▸ PROBLEM DESCRIPTION: Beginning with the line that holds "## Round 1: Leu57→Gln" and ending with the last line below, please copy every line exactly, add nothing, and leave out the pictures.

[DATA EXCERPTS Boundary: Start]

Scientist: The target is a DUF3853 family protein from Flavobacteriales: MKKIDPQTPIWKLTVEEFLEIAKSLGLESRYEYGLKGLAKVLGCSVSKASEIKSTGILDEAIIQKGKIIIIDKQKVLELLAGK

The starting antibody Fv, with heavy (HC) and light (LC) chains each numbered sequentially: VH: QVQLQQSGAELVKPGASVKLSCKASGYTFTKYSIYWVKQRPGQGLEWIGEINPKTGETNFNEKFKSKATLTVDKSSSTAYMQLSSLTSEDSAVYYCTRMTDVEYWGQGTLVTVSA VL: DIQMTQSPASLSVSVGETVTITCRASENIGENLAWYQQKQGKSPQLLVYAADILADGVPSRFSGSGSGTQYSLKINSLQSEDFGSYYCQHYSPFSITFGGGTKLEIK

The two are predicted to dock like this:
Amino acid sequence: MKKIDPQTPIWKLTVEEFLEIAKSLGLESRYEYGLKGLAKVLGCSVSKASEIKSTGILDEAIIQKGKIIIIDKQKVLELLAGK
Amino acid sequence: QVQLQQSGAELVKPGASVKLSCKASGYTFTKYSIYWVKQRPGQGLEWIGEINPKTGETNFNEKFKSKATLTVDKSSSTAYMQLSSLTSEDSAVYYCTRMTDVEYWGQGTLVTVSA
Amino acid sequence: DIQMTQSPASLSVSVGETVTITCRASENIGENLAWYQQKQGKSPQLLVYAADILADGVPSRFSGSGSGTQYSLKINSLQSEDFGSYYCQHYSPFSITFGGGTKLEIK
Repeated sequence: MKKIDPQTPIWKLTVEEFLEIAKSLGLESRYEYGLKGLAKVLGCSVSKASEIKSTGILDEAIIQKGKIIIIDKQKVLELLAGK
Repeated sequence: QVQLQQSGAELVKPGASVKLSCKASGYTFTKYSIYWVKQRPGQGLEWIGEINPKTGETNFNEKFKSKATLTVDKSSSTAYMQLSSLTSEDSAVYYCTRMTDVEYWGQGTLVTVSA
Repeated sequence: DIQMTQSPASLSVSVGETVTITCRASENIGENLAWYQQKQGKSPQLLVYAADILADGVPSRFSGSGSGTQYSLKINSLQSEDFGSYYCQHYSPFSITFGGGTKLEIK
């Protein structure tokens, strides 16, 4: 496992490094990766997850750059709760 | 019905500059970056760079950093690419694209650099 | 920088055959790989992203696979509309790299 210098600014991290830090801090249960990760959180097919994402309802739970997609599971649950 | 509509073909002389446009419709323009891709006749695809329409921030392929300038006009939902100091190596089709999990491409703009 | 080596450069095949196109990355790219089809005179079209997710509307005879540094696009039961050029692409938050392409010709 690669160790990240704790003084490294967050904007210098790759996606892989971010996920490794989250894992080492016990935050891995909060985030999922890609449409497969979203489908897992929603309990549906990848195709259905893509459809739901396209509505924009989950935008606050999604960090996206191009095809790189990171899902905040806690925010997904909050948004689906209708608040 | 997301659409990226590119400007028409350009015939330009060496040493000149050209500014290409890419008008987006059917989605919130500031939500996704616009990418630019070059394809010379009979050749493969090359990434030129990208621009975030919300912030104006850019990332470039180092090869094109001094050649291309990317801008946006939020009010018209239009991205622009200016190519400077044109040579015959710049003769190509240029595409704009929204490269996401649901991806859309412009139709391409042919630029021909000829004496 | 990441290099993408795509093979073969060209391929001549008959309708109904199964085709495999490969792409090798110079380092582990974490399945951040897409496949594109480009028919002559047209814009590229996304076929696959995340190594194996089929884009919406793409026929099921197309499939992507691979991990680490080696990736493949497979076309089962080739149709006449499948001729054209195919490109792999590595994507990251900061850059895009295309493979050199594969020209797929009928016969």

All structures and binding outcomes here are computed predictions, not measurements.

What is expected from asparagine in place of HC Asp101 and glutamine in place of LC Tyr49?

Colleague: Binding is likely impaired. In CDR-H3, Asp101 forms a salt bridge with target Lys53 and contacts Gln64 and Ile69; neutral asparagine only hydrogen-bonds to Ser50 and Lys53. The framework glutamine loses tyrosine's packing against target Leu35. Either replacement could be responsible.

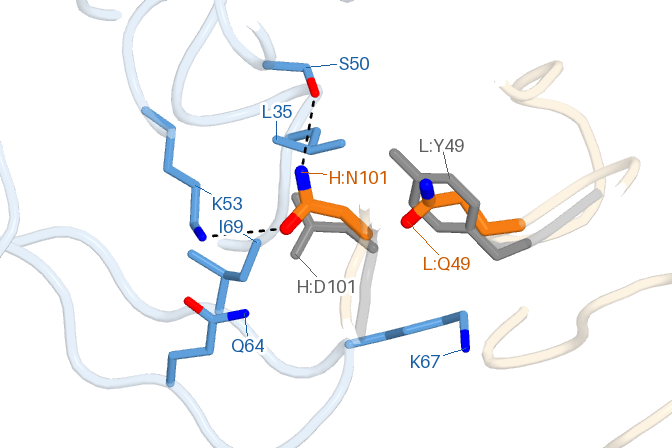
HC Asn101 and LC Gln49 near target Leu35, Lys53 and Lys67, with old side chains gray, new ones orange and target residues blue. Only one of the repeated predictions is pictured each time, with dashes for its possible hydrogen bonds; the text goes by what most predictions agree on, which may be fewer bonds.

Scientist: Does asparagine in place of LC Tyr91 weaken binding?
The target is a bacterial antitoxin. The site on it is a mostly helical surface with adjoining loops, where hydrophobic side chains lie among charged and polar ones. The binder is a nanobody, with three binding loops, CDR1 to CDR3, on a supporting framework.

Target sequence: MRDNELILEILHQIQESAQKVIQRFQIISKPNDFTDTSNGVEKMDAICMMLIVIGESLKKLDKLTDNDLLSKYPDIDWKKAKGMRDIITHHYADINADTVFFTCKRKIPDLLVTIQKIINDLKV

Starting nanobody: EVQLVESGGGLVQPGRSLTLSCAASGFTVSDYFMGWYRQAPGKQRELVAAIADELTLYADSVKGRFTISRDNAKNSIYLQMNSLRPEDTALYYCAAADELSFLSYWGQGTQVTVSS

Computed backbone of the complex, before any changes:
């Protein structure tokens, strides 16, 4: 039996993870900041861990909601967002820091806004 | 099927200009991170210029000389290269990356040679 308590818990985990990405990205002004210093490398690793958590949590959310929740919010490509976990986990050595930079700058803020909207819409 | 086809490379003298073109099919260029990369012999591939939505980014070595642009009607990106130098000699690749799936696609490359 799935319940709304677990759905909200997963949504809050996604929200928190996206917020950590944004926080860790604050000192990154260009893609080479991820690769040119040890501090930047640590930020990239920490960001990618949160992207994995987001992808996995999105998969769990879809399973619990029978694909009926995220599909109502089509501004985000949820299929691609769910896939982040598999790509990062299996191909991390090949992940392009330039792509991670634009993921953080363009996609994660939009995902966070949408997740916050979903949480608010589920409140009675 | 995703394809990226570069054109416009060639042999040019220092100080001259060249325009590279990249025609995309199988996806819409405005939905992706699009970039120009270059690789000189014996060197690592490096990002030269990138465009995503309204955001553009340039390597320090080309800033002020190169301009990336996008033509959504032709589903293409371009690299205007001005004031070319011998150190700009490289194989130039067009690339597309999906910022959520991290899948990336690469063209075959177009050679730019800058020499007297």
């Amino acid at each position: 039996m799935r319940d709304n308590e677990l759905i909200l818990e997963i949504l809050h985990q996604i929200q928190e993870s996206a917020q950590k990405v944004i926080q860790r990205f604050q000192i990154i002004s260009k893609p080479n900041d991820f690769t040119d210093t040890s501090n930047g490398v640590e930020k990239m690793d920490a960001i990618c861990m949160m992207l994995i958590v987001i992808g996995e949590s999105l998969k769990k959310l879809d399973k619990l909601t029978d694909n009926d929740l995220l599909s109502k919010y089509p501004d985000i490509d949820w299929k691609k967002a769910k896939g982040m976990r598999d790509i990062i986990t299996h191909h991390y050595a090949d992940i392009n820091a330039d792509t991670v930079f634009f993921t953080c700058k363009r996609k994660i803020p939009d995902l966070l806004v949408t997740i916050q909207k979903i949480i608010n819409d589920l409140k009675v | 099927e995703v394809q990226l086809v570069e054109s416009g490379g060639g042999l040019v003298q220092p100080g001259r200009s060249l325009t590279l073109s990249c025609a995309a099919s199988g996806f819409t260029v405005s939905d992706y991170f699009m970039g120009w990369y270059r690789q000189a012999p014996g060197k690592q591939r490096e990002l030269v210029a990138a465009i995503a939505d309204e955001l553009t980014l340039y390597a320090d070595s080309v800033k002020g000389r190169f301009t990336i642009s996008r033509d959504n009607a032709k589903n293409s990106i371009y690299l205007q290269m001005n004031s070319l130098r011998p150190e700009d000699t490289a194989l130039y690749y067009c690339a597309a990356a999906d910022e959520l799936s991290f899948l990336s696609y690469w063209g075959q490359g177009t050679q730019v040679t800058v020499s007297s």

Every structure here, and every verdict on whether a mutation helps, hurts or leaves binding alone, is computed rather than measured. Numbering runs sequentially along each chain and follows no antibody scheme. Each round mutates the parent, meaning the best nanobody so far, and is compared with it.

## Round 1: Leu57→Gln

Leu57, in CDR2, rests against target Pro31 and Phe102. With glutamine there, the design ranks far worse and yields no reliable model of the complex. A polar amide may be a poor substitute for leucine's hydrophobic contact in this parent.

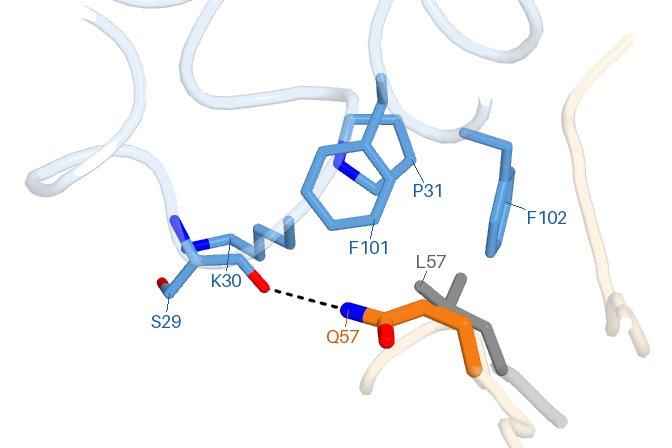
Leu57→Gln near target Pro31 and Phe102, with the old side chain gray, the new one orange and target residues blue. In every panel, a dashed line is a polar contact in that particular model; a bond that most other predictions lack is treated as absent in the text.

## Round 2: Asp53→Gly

[DATA EXCERPTS Boundary: End]

▸ ANSWER TO THE EXERCISE:
## Round 1: Leu57→Gln

Leu57, in CDR2, rests against target Pro31 and Phe102. With glutamine there, the design ranks far worse and yields no reliable model of the complex. A polar amide may be a poor substitute for leucine's hydrophobic contact in this parent.

Leu57→Gln near target Pro31 and Phe102, with the old side chain gray, the new one orange and target residues blue. In every panel, a dashed line is a polar contact in that particular model; a bond that most other predictions lack is treated as absent in the text.

## Round 2: Asp53→Gly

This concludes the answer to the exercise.